## The problem
Below are some records. Write out the lines from the one containing "All structures and" to the last line, word for word, leaving out pictures.

(Source data)
-.-.-
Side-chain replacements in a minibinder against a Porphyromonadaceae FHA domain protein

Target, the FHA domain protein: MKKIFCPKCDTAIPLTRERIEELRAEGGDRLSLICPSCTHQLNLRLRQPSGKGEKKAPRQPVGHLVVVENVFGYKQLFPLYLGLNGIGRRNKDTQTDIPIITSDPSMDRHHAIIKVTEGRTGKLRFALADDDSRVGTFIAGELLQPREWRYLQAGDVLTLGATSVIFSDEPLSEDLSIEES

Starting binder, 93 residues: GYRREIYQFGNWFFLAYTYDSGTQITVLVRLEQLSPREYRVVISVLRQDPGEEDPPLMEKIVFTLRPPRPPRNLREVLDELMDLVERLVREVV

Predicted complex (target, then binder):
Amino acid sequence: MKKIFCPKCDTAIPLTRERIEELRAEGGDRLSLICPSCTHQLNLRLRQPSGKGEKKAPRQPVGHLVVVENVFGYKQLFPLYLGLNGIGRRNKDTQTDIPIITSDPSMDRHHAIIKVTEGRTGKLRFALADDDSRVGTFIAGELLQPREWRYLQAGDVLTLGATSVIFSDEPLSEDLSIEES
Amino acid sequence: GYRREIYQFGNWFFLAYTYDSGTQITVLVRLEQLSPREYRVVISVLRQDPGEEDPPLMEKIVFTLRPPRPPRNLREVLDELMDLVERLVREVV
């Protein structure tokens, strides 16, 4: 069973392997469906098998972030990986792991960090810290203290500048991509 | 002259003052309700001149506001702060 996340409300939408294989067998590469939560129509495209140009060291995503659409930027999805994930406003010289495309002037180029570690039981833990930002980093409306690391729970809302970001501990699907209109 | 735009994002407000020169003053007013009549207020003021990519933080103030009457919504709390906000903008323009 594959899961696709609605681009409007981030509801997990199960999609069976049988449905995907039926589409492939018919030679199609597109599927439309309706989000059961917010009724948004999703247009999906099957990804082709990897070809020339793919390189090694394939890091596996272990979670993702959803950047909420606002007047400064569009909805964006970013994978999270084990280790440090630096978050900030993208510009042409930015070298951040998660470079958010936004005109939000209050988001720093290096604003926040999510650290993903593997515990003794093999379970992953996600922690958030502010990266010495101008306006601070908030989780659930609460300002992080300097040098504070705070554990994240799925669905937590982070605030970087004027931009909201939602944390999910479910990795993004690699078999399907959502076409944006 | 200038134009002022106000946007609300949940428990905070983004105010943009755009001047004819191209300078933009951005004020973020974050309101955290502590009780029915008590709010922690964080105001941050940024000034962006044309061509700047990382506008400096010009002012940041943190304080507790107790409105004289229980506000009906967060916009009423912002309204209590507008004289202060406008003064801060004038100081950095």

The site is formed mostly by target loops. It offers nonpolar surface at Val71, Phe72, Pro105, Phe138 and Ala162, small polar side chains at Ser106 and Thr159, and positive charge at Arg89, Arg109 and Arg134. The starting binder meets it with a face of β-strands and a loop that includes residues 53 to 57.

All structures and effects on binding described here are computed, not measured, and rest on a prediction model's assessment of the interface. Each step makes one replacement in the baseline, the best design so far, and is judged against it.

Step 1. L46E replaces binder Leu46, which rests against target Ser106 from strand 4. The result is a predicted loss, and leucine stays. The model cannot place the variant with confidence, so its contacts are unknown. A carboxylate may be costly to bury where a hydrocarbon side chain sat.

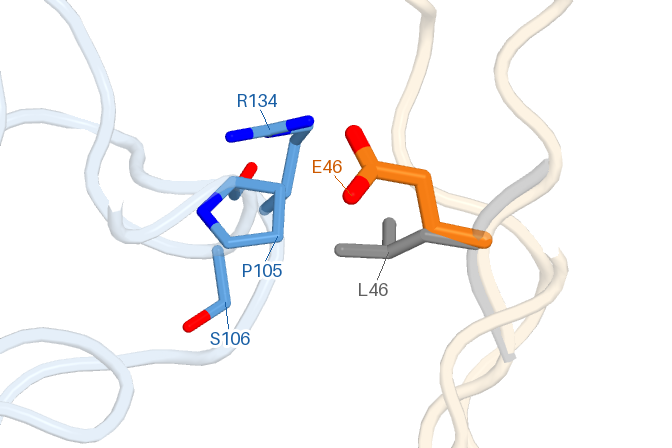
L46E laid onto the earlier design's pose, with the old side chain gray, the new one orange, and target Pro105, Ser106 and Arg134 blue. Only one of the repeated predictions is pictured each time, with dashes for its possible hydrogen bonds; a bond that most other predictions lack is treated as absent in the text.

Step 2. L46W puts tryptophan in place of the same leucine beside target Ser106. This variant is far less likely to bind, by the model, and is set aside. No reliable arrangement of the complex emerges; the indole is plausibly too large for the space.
-.-.-
## Answer
All structures and effects on binding described here are computed, not measured, and rest on a prediction model's assessment of the interface. Each step makes one replacement in the baseline, the best design so far, and is judged against it.

Step 1. L46E replaces binder Leu46, which rests against target Ser106 from strand 4. The result is a predicted loss, and leucine stays. The model cannot place the variant with confidence, so its contacts are unknown. A carboxylate may be costly to bury where a hydrocarbon side chain sat.

L46E laid onto the earlier design's pose, with the old side chain gray, the new one orange, and target Pro105, Ser106 and Arg134 blue. Only one of the repeated predictions is pictured each time, with dashes for its possible hydrogen bonds; a bond that most other predictions lack is treated as absent in the text.

Step 2. L46W puts tryptophan in place of the same leucine beside target Ser106. This variant is far less likely to bind, by the model, and is set aside. No reliable arrangement of the complex emerges; the indole is plausibly too large for the space.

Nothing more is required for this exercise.